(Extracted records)
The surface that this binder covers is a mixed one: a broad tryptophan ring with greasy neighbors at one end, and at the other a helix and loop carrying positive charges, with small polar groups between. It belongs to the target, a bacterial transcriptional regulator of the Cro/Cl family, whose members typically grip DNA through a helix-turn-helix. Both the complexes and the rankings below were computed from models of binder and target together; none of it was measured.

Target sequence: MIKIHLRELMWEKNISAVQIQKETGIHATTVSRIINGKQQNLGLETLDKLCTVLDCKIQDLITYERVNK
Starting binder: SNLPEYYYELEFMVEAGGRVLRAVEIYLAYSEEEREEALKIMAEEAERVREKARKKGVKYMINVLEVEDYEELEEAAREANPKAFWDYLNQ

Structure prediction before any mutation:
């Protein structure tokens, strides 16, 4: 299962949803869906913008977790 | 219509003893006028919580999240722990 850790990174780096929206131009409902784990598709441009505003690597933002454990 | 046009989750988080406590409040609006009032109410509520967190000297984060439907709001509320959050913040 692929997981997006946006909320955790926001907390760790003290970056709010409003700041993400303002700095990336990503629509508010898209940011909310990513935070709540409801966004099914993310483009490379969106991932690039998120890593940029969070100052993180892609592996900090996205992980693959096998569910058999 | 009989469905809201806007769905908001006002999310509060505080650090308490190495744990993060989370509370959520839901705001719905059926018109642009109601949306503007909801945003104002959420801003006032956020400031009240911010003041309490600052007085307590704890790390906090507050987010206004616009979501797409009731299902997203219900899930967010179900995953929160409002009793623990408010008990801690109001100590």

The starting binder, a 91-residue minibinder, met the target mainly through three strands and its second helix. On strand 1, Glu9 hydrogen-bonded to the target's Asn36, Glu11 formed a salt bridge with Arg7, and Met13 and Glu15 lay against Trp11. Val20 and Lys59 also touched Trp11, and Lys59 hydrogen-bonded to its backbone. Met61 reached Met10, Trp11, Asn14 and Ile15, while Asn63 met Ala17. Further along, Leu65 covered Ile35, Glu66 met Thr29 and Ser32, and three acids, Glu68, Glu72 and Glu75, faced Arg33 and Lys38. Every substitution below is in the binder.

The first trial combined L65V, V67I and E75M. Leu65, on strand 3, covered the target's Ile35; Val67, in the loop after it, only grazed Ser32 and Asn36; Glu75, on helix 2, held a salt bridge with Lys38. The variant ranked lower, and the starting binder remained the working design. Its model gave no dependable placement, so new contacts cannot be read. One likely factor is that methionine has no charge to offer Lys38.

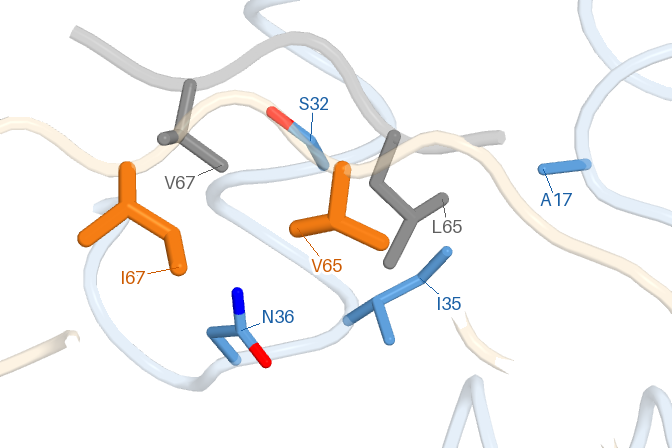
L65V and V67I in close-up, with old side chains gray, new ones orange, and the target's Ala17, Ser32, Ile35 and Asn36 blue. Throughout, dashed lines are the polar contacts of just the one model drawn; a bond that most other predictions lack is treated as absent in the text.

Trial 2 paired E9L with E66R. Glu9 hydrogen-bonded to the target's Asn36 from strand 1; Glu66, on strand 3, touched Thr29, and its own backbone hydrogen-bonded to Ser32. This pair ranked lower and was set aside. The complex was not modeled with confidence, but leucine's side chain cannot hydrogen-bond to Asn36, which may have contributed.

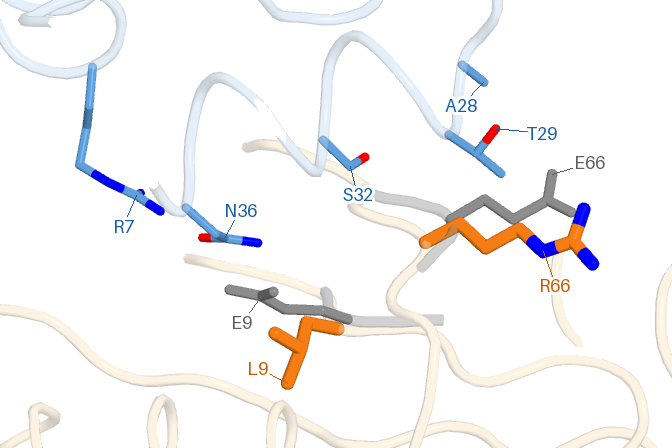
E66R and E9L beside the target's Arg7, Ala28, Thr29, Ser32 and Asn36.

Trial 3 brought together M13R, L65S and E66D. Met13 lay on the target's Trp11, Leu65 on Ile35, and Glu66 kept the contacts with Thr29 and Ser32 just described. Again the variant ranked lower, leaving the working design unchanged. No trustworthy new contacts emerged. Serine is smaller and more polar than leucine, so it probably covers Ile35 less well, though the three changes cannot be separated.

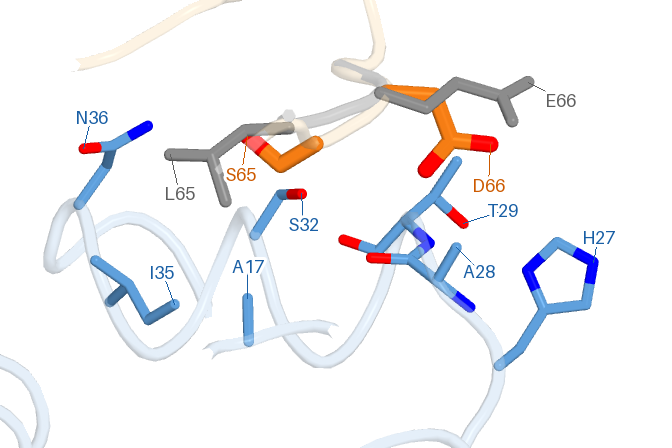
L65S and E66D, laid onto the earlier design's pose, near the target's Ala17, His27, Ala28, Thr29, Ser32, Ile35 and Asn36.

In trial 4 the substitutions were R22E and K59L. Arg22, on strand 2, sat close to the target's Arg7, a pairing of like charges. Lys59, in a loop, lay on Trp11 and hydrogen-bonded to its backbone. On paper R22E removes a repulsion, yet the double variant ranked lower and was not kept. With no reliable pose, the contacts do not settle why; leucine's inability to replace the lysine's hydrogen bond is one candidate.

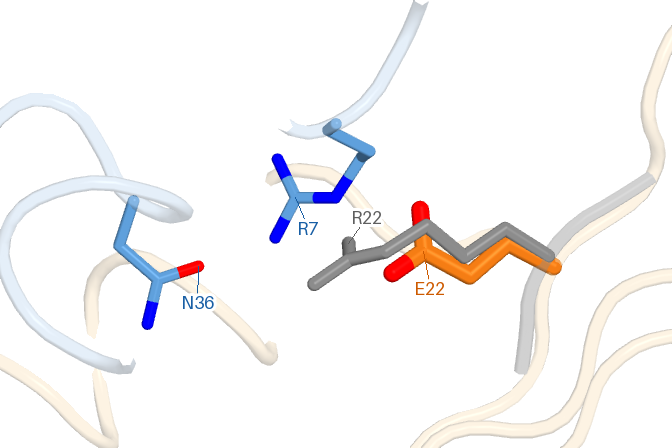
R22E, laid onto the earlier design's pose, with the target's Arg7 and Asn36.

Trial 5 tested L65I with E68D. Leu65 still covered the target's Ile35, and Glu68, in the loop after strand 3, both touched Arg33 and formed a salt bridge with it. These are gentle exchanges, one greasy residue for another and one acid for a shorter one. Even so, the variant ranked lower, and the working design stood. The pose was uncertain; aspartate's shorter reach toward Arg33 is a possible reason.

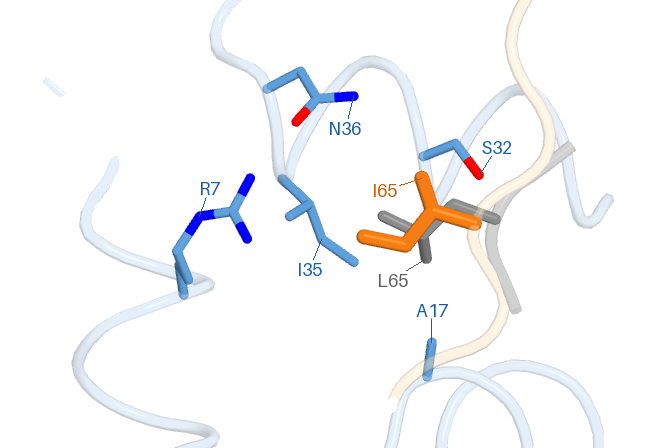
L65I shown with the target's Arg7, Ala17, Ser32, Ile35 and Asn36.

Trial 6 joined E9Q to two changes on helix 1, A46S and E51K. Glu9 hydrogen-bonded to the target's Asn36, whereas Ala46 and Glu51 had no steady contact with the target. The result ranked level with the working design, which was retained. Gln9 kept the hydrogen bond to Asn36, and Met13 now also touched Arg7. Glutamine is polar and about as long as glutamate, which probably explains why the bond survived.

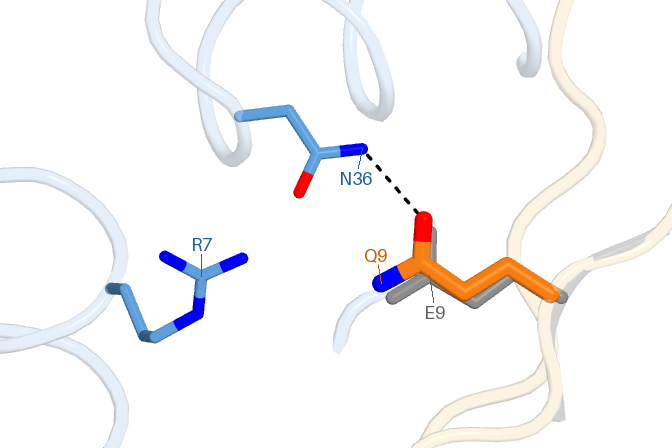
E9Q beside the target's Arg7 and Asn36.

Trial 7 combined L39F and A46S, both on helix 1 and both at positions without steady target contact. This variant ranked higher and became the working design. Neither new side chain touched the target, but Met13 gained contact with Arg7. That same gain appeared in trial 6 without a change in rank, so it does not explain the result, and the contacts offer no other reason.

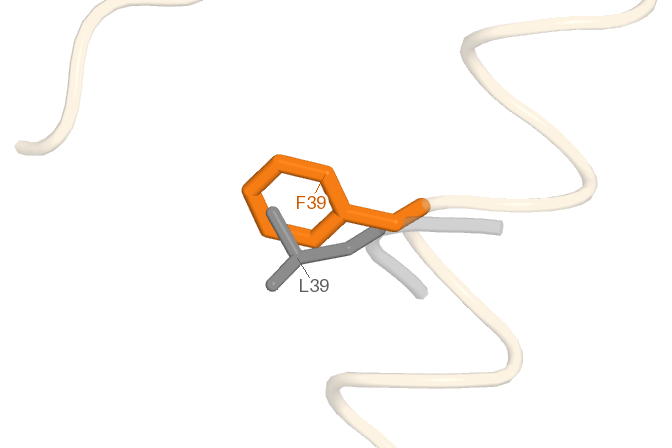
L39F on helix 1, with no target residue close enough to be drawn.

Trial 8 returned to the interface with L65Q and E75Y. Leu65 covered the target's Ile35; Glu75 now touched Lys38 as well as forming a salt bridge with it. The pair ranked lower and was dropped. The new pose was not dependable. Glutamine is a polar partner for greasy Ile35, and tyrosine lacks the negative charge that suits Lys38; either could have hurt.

> **What the task asks**
In the entries above, count the lines that include "earlier" and write nothing but that number.

> **Solution for this exercise**
2